(Stored items)

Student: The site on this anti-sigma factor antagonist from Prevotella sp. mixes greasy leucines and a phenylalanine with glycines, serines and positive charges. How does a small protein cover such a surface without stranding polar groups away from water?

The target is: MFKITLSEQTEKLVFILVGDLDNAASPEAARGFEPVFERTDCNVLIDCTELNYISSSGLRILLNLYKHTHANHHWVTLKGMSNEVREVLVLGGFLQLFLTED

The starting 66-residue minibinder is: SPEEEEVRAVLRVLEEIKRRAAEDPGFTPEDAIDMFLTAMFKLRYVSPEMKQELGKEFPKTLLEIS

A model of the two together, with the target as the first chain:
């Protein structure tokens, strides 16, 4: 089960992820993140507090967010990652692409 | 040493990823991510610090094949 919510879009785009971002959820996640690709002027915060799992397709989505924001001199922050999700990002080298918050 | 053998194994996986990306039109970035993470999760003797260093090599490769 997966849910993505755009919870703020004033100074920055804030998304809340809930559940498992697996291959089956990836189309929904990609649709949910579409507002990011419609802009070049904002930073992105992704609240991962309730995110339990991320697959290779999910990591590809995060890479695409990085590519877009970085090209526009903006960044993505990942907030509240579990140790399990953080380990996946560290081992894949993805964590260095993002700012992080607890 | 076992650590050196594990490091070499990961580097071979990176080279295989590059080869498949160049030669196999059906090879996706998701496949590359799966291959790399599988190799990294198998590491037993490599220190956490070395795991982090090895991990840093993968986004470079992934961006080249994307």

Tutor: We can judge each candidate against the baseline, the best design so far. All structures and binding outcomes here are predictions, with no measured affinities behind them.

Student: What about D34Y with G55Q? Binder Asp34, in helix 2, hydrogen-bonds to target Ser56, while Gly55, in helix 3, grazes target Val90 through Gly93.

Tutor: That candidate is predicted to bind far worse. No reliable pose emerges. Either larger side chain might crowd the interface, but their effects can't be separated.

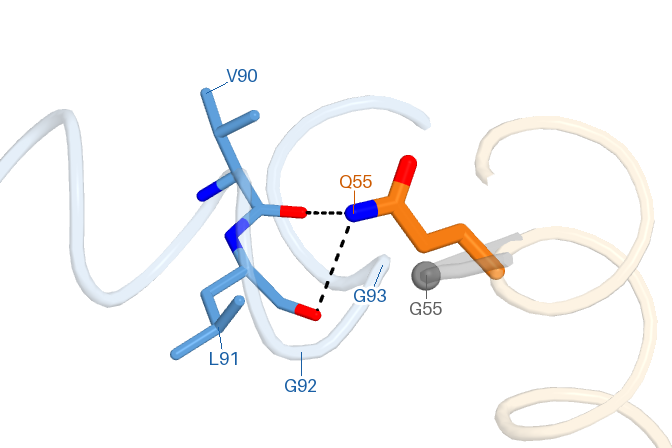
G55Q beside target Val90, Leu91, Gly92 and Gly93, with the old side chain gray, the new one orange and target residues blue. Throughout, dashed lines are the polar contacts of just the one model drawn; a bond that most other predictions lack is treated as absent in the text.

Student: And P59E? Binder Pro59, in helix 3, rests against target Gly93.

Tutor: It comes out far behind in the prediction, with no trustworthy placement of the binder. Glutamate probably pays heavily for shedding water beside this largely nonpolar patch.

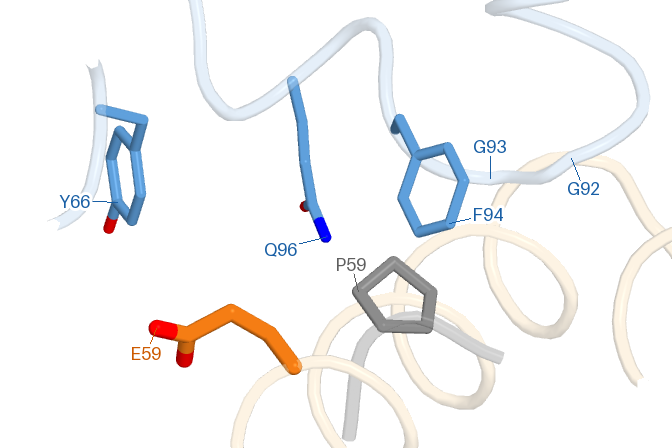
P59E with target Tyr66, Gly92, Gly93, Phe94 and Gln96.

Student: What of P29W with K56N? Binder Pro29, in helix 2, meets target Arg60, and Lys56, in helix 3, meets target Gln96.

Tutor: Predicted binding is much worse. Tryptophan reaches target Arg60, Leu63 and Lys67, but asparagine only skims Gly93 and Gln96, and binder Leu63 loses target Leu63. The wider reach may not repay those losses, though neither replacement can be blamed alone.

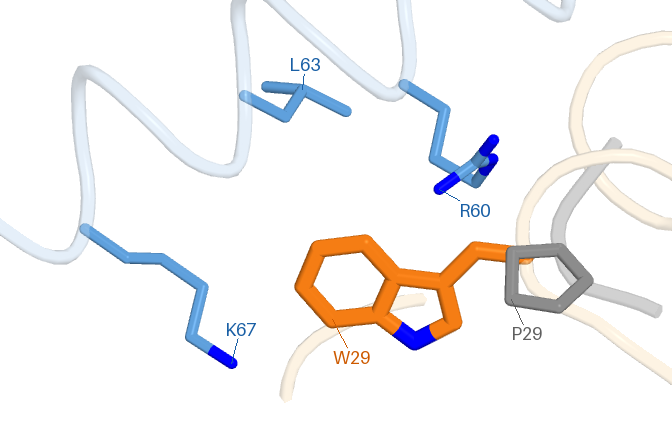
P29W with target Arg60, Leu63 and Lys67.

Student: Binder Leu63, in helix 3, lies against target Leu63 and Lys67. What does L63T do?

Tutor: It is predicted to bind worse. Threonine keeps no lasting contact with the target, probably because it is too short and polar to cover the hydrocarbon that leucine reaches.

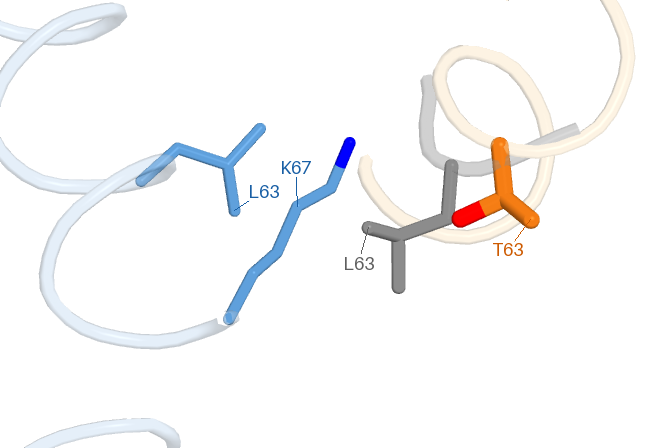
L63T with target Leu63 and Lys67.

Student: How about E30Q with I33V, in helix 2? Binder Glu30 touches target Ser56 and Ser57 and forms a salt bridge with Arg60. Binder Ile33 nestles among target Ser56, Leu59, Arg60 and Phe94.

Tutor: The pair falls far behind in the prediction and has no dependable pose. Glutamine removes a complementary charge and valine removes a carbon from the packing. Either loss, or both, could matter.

What is needed | What is wanted is an exact copy of the lines above from the one containing "A model of the" through the one containing "Tutor: It comes", with no pictures in it.

Reply to the task |
A model of the two together, with the target as the first chain:
């Protein structure tokens, strides 16, 4: 089960992820993140507090967010990652692409 | 040493990823991510610090094949 919510879009785009971002959820996640690709002027915060799992397709989505924001001199922050999700990002080298918050 | 053998194994996986990306039109970035993470999760003797260093090599490769 997966849910993505755009919870703020004033100074920055804030998304809340809930559940498992697996291959089956990836189309929904990609649709949910579409507002990011419609802009070049904002930073992105992704609240991962309730995110339990991320697959290779999910990591590809995060890479695409990085590519877009970085090209526009903006960044993505990942907030509240579990140790399990953080380990996946560290081992894949993805964590260095993002700012992080607890 | 076992650590050196594990490091070499990961580097071979990176080279295989590059080869498949160049030669196999059906090879996706998701496949590359799966291959790399599988190799990294198998590491037993490599220190956490070395795991982090090895991990840093993968986004470079992934961006080249994307």

Tutor: We can judge each candidate against the baseline, the best design so far. All structures and binding outcomes here are predictions, with no measured affinities behind them.

Student: What about D34Y with G55Q? Binder Asp34, in helix 2, hydrogen-bonds to target Ser56, while Gly55, in helix 3, grazes target Val90 through Gly93.

Tutor: That candidate is predicted to bind far worse. No reliable pose emerges. Either larger side chain might crowd the interface, but their effects can't be separated.

G55Q beside target Val90, Leu91, Gly92 and Gly93, with the old side chain gray, the new one orange and target residues blue. Throughout, dashed lines are the polar contacts of just the one model drawn; a bond that most other predictions lack is treated as absent in the text.

Student: And P59E? Binder Pro59, in helix 3, rests against target Gly93.

Tutor: It comes out far behind in the prediction, with no trustworthy placement of the binder. Glutamate probably pays heavily for shedding water beside this largely nonpolar patch.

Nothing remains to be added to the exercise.